Normally updating an Apple Watch is a tediously long but simple process – you charge your watch up to 50 percent, plug it in, and wait for the slow process of transferring and installing the update to your smartwatch.
But the non-cellular Apple Watch Series 3 has a tiny 8GB of internal storage, quite a bit of which is taken up by the operating system and other critical software. So installing a major update – like the recently released watchOS 7.4 – is something like this:
- Unpair and swipe your Apple Watch to factory settings
- Reset Apple Watch and restore from backup
- Realize that you shouldn’t have restored from your backup yet
- Watch one or two episodes of Brooklyn Nine-Nine while you wait for the backup to finish restoring
- Start over from step one, but as a brand new Apple Watch, without restoring from an existing backup
- Update a brand new Apple Watch, which now has enough free memory to update
- Think how much you actually want to use this face unlock feature, everyone keeps hypnotizing in the first place
- Unplug the Apple Watch a third time and wipe it clean
- Restore from your backup and use normally in the end
And the problem seems to apply whether you have a bunch of apps installed or not. Apple’s support website doesn’t even recommend it that Series 3 owners go to the trouble of freeing up space – it just makes the case for going straight to the aforementioned reset cycle.
It is clear that the current process is unsustainable.
I am an editor at a technology news site and am willing to put in the comical amount of time and energy to get this done, frustrating as it may be. But if you’re a more casual user – the same one who probably has an older, outdated watch in the first place – why on earth would you bother with the worst update mechanism since GE’s smart bulb reset instructions? And being able to update your hardware’s software is important: the just-released watchOS 7.4.1 fixes a critical security flaw, for example. But because it’s so difficult to install, chances are many Series 3 owners won’t bother.
I know Apple loves to claim support for as many older generations of hardware with every new update. It’s one of the biggest draws of Apple products, compared to the mediocre pace of updates on competing Android phones (like the just-outdated Galaxy S8).

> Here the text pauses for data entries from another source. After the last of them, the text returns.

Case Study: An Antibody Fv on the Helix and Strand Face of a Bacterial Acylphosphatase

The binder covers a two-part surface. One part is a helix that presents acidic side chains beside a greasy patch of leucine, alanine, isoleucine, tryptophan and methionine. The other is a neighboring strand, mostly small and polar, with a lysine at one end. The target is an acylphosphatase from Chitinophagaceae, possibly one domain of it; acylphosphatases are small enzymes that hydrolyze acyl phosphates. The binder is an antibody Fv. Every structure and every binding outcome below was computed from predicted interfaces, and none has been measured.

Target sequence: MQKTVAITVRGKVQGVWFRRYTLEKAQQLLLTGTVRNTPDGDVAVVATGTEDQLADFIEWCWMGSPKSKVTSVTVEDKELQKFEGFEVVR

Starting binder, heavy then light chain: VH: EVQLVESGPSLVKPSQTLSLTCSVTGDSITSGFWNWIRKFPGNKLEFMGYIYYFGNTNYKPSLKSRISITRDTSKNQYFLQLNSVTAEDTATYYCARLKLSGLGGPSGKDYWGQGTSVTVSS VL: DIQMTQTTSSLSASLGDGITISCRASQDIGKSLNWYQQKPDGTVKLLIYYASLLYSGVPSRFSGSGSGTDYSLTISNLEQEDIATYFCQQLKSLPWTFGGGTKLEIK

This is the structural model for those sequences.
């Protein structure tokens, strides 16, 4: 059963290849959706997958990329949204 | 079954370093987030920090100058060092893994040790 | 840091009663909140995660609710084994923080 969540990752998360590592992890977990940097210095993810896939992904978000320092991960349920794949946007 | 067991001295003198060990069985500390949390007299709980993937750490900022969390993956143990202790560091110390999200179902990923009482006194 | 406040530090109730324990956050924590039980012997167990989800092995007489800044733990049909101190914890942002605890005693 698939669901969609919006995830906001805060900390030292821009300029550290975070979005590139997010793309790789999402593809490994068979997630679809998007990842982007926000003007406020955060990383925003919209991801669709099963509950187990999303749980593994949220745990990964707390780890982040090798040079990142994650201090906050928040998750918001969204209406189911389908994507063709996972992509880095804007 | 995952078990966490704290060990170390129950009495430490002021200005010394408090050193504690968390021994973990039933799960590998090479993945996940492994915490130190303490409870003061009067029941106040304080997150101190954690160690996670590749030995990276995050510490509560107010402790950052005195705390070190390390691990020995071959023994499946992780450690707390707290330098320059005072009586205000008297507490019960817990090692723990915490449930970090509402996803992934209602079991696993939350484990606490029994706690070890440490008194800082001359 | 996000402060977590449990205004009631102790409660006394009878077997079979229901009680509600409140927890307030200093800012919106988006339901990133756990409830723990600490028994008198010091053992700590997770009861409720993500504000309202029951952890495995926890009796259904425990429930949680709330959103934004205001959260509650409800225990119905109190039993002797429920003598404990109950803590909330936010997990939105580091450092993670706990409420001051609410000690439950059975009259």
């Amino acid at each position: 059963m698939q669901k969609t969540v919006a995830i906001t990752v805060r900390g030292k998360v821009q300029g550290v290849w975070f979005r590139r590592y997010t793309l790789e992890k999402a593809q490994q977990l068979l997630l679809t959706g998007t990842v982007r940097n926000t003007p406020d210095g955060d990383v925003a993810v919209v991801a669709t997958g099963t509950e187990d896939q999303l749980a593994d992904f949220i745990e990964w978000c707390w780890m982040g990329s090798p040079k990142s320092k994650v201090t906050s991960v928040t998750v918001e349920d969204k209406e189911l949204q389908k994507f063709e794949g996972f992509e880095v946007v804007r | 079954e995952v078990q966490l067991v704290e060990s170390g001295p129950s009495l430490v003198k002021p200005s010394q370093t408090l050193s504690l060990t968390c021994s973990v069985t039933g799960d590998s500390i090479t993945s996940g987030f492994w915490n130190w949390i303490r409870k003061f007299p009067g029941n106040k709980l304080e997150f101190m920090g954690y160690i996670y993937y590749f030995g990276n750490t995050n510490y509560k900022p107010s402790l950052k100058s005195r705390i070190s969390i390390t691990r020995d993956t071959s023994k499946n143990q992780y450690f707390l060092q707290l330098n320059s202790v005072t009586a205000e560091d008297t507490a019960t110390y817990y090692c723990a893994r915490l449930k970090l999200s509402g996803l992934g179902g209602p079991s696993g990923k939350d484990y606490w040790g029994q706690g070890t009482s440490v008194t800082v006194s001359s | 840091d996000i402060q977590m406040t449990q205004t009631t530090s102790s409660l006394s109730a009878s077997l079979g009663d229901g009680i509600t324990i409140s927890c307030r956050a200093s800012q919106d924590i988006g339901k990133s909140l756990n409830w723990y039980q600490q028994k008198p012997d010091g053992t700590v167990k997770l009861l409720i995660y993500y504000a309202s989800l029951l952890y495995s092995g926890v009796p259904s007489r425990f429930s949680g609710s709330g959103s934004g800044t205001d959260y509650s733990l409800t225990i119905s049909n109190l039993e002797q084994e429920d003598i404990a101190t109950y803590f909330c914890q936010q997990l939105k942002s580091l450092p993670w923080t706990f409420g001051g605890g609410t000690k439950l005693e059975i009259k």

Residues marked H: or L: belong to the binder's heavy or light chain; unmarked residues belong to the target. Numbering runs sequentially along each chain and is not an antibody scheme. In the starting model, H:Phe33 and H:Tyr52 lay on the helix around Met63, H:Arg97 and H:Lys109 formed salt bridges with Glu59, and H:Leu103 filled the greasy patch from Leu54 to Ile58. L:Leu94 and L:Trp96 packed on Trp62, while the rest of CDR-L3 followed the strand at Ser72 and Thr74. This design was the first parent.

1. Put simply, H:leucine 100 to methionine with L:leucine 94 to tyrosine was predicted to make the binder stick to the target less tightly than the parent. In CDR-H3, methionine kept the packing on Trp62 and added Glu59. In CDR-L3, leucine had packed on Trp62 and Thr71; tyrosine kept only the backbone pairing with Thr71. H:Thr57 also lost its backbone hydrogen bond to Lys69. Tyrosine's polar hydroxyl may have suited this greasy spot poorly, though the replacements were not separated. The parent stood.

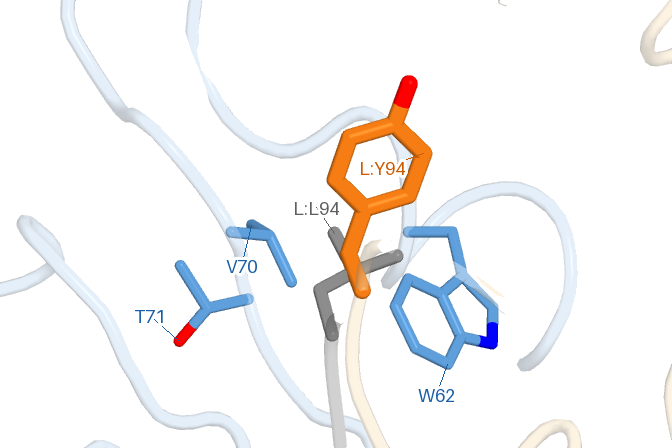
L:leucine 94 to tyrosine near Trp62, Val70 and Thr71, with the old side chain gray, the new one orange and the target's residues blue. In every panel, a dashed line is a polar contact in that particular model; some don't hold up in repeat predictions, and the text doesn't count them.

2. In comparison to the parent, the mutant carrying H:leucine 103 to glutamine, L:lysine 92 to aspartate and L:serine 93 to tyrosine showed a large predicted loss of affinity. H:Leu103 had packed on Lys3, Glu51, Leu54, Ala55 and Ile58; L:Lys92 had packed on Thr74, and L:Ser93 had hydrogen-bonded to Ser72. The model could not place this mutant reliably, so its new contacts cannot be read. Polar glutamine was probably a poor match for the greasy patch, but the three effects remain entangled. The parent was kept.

But the wretched update process for the Series 3 is a strong argument that Apple is a bit too generous with what it considers “current” hardware. Keeping the Series 3 as long as possible has always been a cash grab, a way for Apple to clean up old inventory and take advantage of mature manufacturing processes that have long ceased to work to appeal to users who really can’t afford the extra $ 80 for the significantly better Apple Watch SE. It’s a similar trend to the inexplicable, still-for-sale Apple TV HD, which is nearly six years old and costs just $ 30 less than the all-new 4K model. (As with the Series 3, don’t buy a new Apple TV HD in 2021, either.)
But hopefully, with the announcement of watchOS 8 almost certainly just around the corner at WWDC in June, the company will consider the basic functionality of its hardware when considering what it will and won’t support. Because if Apple wants to push for the sale of a product that old in the future, it will have to be much more aware of how it actually deals with the software support.